= Alien 3 (podcast) =

Audio drama

Alien 3 (stylized as Alien III) is an audio drama adaptation of William Gibson's unused 1987 script for the film of the same name. The audio drama was directed by Dirk Maggs and produced by Audible. The show stars Michael Biehn and Lance Henricksen, who reprised their roles as Dwayne Hicks and Bishop respectively.

== Background ==
The show debuted on May 30, 2019. The show was released exclusively on Audible. The show was created for the 40th anniversary of the Alien films.

The show uses a script written by William Gibson in 1987 that was never filmed. The script was previously adapted into a comic book series by Dark Horse Comics. The audio drama was directed by Dirk Maggs. Maggs had previously directed the audiobooks Alien: Out of the Shadows, Alien: River of Pain, and Alien: Sea of Sorrows.

The show was number two in best sellers on Audible in the month following its release.
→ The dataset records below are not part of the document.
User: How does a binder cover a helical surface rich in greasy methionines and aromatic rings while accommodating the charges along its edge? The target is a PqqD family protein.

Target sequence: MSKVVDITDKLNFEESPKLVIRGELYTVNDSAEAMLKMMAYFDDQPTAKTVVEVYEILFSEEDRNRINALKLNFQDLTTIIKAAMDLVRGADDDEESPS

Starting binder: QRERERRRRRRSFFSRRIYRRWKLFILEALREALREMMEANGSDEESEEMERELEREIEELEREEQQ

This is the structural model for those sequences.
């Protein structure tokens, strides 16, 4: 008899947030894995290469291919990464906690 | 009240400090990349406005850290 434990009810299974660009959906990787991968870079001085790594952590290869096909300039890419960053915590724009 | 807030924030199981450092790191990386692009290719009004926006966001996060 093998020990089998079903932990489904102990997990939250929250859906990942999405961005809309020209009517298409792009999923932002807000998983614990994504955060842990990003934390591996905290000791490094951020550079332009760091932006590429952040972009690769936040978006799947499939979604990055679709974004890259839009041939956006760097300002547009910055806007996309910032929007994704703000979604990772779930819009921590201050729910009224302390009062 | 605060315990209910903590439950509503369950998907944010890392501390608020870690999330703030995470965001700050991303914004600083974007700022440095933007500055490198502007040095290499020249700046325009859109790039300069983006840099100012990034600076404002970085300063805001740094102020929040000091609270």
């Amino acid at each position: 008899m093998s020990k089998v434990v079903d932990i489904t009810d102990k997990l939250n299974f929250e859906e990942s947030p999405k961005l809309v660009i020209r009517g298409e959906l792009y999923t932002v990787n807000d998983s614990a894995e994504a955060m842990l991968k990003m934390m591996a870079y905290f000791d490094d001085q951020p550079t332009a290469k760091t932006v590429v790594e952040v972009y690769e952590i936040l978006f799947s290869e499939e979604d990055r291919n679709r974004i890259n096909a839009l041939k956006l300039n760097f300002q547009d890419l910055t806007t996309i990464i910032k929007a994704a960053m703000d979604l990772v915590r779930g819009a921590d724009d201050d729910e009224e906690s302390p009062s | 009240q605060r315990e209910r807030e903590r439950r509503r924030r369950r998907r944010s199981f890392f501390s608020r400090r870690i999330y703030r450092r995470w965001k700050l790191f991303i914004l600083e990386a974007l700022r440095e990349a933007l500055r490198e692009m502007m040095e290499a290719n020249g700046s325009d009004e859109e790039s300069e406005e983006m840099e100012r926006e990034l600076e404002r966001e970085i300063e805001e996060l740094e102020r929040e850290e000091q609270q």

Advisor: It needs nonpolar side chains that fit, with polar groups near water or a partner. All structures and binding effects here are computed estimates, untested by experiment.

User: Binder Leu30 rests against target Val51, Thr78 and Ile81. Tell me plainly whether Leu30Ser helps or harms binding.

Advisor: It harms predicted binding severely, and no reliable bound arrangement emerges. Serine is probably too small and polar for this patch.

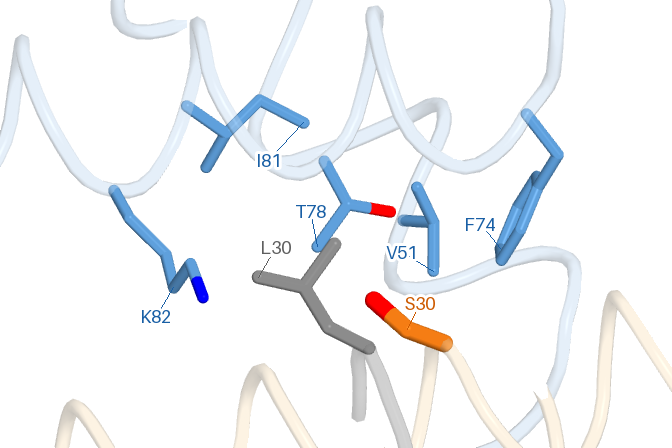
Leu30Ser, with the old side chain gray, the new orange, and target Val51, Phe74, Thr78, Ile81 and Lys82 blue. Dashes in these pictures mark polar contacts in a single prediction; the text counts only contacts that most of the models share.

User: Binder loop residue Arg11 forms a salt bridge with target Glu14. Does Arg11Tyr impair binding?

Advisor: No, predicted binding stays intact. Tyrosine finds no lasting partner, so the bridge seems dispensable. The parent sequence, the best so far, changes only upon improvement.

=== Cast and characters ===
Michael Biehn reprises his role as Hicks. Lance Henricksen reprised his role as Bishop.

== Plot ==
The story begins after the events of Aliens with Dwayne Hicks, Ellen Ripley, Bishop, and Newt returning from LV-426 in their spaceship the Sulaco. The ship enters territory of the Union of Progressive Peoples and later docks at the space station of Anchorpoint.